Instructions to follow:
In the material below, pictures must be dropped. Repeat exactly, and only, the lines from the line with "## Candidate 2: E53W" to the line with "## Candidate 3: A21P and D54S", both ends included.
Provided data Block Start
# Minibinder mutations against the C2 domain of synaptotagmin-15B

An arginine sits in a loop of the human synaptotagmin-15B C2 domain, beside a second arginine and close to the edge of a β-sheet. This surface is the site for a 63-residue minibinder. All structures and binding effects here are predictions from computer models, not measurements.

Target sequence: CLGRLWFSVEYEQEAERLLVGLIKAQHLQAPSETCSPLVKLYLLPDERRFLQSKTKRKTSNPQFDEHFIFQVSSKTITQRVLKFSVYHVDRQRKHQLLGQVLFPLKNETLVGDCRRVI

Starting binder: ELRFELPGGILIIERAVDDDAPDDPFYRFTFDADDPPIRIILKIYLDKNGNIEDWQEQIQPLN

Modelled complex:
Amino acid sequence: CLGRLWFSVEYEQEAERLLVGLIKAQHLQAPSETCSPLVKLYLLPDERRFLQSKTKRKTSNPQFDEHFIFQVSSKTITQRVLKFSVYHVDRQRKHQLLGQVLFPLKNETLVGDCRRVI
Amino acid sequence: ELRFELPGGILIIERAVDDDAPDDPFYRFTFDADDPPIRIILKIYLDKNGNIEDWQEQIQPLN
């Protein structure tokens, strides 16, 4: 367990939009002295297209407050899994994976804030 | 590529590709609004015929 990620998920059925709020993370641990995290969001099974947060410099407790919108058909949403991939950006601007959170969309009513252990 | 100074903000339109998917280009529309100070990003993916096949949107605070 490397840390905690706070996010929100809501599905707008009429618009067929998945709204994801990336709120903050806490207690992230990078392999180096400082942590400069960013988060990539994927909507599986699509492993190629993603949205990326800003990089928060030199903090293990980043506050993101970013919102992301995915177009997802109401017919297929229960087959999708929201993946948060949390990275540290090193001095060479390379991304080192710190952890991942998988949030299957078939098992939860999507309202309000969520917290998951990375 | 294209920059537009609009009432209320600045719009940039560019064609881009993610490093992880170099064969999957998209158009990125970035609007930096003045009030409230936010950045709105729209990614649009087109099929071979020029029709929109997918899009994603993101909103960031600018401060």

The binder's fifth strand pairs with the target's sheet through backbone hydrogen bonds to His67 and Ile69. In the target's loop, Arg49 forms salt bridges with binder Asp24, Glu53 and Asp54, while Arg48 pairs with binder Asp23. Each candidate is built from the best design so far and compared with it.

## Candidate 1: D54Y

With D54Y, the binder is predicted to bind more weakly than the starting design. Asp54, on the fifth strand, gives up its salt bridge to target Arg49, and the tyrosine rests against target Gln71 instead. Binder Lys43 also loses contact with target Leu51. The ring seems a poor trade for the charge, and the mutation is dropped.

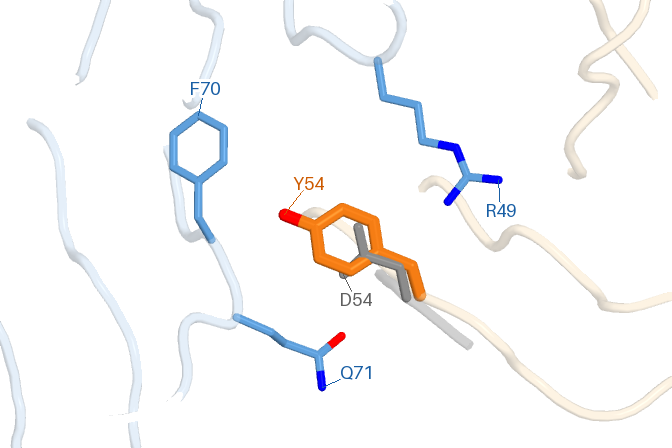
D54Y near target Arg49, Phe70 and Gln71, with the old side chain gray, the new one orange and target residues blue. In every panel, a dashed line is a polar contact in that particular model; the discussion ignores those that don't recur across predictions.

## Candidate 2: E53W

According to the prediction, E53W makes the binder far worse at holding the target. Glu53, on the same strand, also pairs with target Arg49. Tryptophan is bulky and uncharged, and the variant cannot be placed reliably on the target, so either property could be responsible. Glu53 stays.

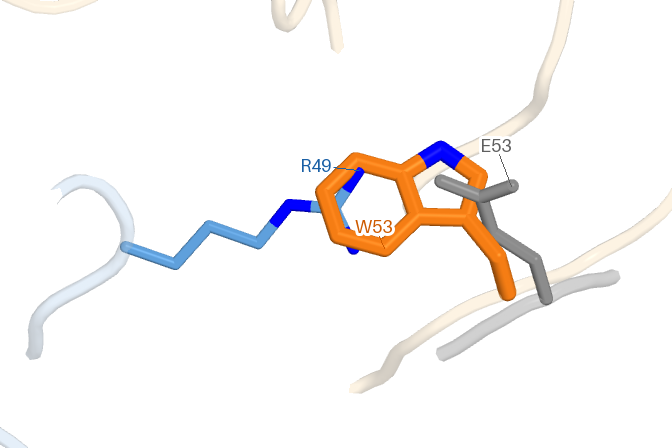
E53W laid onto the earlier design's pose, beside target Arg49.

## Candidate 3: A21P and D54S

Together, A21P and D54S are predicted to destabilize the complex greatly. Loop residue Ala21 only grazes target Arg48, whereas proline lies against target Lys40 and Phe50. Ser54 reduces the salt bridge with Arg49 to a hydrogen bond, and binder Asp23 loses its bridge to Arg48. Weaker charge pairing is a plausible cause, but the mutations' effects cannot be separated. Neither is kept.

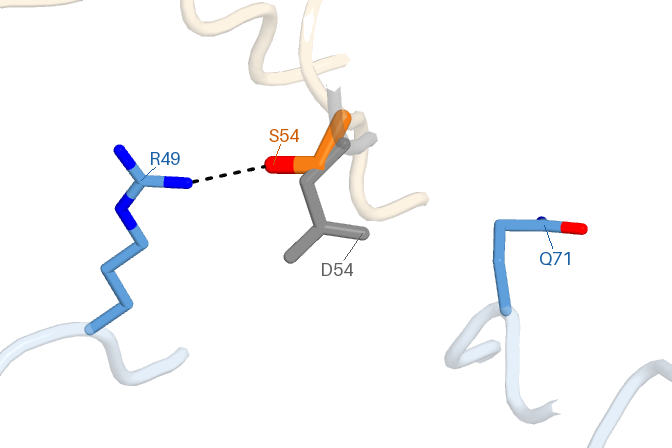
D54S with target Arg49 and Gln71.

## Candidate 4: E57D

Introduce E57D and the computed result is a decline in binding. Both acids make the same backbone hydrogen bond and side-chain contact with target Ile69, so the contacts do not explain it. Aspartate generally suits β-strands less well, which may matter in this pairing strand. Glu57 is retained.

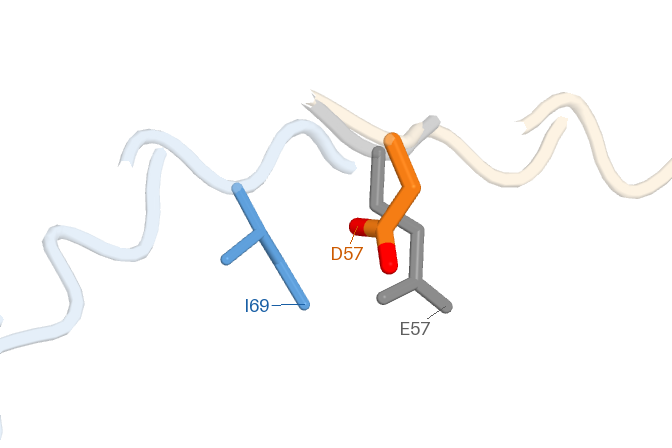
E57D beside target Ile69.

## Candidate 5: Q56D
Provided data Block End
Solved exercise:
## Candidate 2: E53W

According to the prediction, E53W makes the binder far worse at holding the target. Glu53, on the same strand, also pairs with target Arg49. Tryptophan is bulky and uncharged, and the variant cannot be placed reliably on the target, so either property could be responsible. Glu53 stays.

E53W laid onto the earlier design's pose, beside target Arg49.

## Candidate 3: A21P and D54S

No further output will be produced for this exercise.